Source data:
★ ★ ★ ★ ★ ★ ★

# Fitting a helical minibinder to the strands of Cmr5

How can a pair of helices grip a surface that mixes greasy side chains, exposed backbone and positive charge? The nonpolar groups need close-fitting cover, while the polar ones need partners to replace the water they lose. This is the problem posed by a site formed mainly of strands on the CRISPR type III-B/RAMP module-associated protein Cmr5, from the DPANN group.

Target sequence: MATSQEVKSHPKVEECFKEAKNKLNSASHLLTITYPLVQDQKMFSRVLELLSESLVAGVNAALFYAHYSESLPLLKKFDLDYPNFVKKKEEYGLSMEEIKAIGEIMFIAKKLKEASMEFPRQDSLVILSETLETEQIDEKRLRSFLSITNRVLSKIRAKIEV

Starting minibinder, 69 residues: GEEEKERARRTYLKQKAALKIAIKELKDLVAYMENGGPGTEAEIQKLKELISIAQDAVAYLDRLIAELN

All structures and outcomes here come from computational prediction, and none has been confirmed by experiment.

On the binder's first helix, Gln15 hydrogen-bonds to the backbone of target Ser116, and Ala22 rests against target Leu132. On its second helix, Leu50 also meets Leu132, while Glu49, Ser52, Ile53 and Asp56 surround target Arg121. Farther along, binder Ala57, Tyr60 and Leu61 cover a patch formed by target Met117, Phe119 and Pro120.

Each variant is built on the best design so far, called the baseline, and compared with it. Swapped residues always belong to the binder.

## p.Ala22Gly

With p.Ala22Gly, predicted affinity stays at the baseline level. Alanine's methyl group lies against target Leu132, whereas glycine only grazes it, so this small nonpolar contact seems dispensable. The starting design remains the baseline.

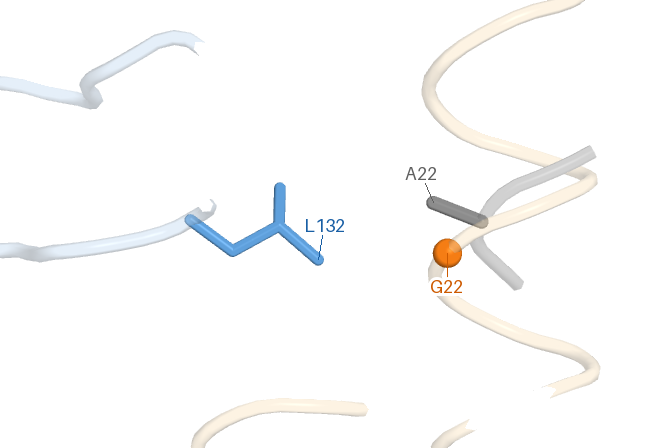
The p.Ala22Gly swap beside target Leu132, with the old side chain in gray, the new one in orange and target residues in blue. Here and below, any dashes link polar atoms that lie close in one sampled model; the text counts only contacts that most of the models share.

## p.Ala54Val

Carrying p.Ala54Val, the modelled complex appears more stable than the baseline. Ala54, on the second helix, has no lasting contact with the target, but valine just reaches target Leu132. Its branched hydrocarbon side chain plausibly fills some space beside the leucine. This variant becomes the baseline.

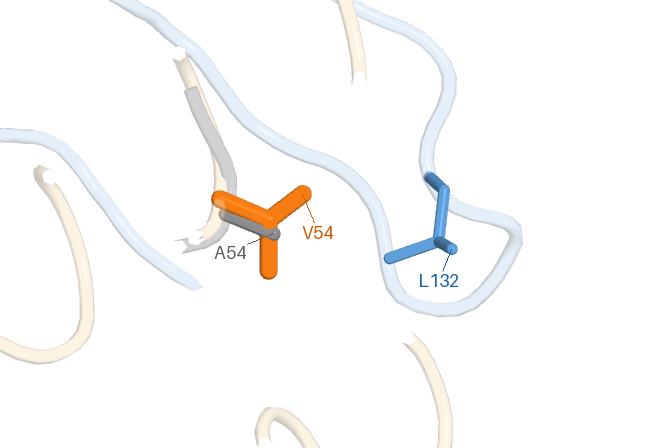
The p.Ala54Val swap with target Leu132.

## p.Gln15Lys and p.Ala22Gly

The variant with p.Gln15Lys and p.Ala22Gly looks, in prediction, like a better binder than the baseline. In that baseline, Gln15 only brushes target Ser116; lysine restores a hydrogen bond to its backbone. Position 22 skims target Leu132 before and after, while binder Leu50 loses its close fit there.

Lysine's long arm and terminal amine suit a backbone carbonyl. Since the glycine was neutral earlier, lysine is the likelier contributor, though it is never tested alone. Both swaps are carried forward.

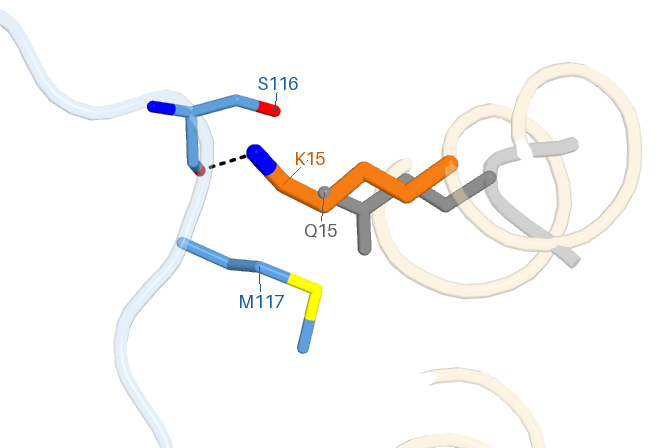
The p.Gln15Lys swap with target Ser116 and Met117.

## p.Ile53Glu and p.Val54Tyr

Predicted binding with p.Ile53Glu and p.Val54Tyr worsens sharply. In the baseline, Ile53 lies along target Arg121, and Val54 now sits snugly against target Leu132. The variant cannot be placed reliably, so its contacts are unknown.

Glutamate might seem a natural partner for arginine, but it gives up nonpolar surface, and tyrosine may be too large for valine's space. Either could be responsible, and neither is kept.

★ ★ ★ ★ ★ ★ ★

### Exercise objective
Copy out the lines above exactly, beginning at the one that contains "## p.Ile53Glu and p.Val54Tyr" and ending at the one that contains "Predicted binding with".

### Answer
## p.Ile53Glu and p.Val54Tyr

Predicted binding with p.Ile53Glu and p.Val54Tyr worsens sharply. In the baseline, Ile53 lies along target Arg121, and Val54 now sits snugly against target Leu132. The variant cannot be placed reliably, so its contacts are unknown.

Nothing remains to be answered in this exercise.